Your baby may become tired easily, and sleep more right after surgery. But in a few weeks, they should be fully recovered.

You may get other instructions from your child's cardiac team and the hospital staff.

Most children who have had truncus arteriosus surgical repair will live healthy lives. Their activity levels, appetite, and growth will often return to normal. Talk with your child's cardiologist about what activities and sports are safe for your child.

Your child most likely will need more surgery and/or cardiac catheterization procedures as they grow. Surgery in young adulthood may also be needed. These surgeries may involve replacing valves, repairing a narrowed aorta or pulmonary arteries, or replacing conduits.

The cardiologist may advise that your child take antibiotics before surgery or dental procedures. This is to prevent infection in the lining of the heart and heart valves (bacterial endocarditis).

Your child will need regular follow-up care at a pediatric or adult congenital cardiac care center throughout life.

Talk with the cardiologist about your child’s outlook.

Call your child's healthcare provider if your child has trouble breathing or feeding, or develops new symptoms.

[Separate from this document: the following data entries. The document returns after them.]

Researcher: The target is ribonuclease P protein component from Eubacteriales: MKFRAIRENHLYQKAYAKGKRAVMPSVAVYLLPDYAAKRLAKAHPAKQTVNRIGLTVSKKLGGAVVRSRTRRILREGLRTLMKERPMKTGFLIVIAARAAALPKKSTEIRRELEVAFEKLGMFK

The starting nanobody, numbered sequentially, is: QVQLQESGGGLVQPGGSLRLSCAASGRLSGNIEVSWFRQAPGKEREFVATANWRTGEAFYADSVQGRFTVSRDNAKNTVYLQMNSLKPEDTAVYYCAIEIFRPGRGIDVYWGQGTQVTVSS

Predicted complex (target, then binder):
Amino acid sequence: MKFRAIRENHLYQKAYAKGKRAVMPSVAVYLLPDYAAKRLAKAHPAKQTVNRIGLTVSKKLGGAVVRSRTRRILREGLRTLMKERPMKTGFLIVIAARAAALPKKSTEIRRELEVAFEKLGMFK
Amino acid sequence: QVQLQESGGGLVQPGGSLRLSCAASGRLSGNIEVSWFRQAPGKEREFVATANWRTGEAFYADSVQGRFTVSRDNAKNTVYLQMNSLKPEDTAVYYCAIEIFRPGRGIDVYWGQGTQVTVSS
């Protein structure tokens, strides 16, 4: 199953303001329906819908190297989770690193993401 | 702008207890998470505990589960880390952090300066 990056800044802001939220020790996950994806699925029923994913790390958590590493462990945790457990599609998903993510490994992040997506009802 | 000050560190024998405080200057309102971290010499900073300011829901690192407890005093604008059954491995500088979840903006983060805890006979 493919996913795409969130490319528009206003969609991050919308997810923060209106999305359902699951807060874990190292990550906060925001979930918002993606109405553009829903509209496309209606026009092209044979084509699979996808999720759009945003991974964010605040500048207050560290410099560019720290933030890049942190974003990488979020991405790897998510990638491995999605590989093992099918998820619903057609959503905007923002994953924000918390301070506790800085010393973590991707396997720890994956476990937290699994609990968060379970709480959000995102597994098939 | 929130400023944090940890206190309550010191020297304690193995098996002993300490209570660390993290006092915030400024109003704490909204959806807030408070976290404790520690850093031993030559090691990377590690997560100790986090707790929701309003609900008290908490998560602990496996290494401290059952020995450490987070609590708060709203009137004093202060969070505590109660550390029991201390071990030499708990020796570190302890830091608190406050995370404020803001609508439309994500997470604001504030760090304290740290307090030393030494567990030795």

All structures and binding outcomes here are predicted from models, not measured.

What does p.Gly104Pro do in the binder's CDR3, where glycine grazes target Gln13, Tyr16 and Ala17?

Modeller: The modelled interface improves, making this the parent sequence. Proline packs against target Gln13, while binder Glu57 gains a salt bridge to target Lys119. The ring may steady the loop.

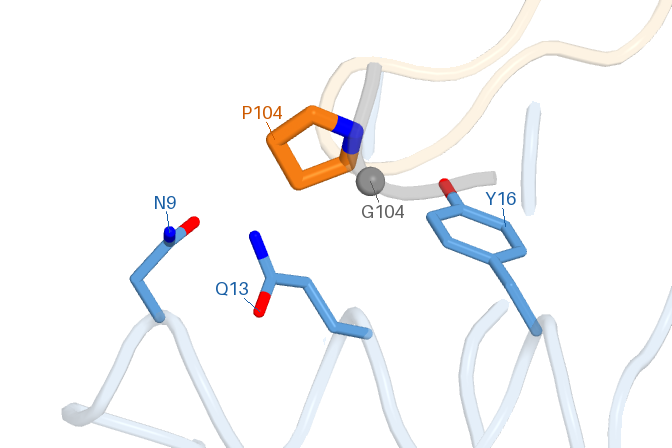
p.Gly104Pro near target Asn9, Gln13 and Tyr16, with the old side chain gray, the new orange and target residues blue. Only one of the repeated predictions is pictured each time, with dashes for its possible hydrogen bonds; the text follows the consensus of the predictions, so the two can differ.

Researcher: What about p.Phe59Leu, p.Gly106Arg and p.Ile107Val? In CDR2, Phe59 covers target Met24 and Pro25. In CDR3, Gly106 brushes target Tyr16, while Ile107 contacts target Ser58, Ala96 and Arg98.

• Truncus arteriosus happens when there is an abnormal connection between the aorta and pulmonary artery.
• It causes oxygen-poor (blue) blood and oxygen-rich blood to mix and to be pumped to the body. This causes blue skin, lips, or nails (cyanosis).
• The low levels of oxygen may not be enough to meet the body's needs and sustain life.
• The condition must be treated with surgery. Most children who have surgery will live healthy lives.
• Your child will need regular follow-up care with a pediatric cardiologist.

Tips to help you get the most from a visit to your child’s healthcare provider:

• Know the reason for the visit and what you want to happen.
• Before your visit, write down questions you want answered.
• At the visit, write down the name of a new diagnosis, and any new medicines, treatments, or tests. Also write down any new instructions your provider gives you for your child.
• Know why a new medicine or treatment is prescribed and how it will help your child. Also know what the side effects are.
• Ask if your child’s condition can be treated in other ways.
• Know why a test or procedure is recommended and what the results could mean.
• Know what to expect if your child does not take the medicine or have the test or procedure.
• If your child has a follow-up appointment, write down the date, time, and purpose for that visit.
• Know how you can contact your child’s healthcare provider after office hours. This is important if your child becomes ill and you have questions or need advice.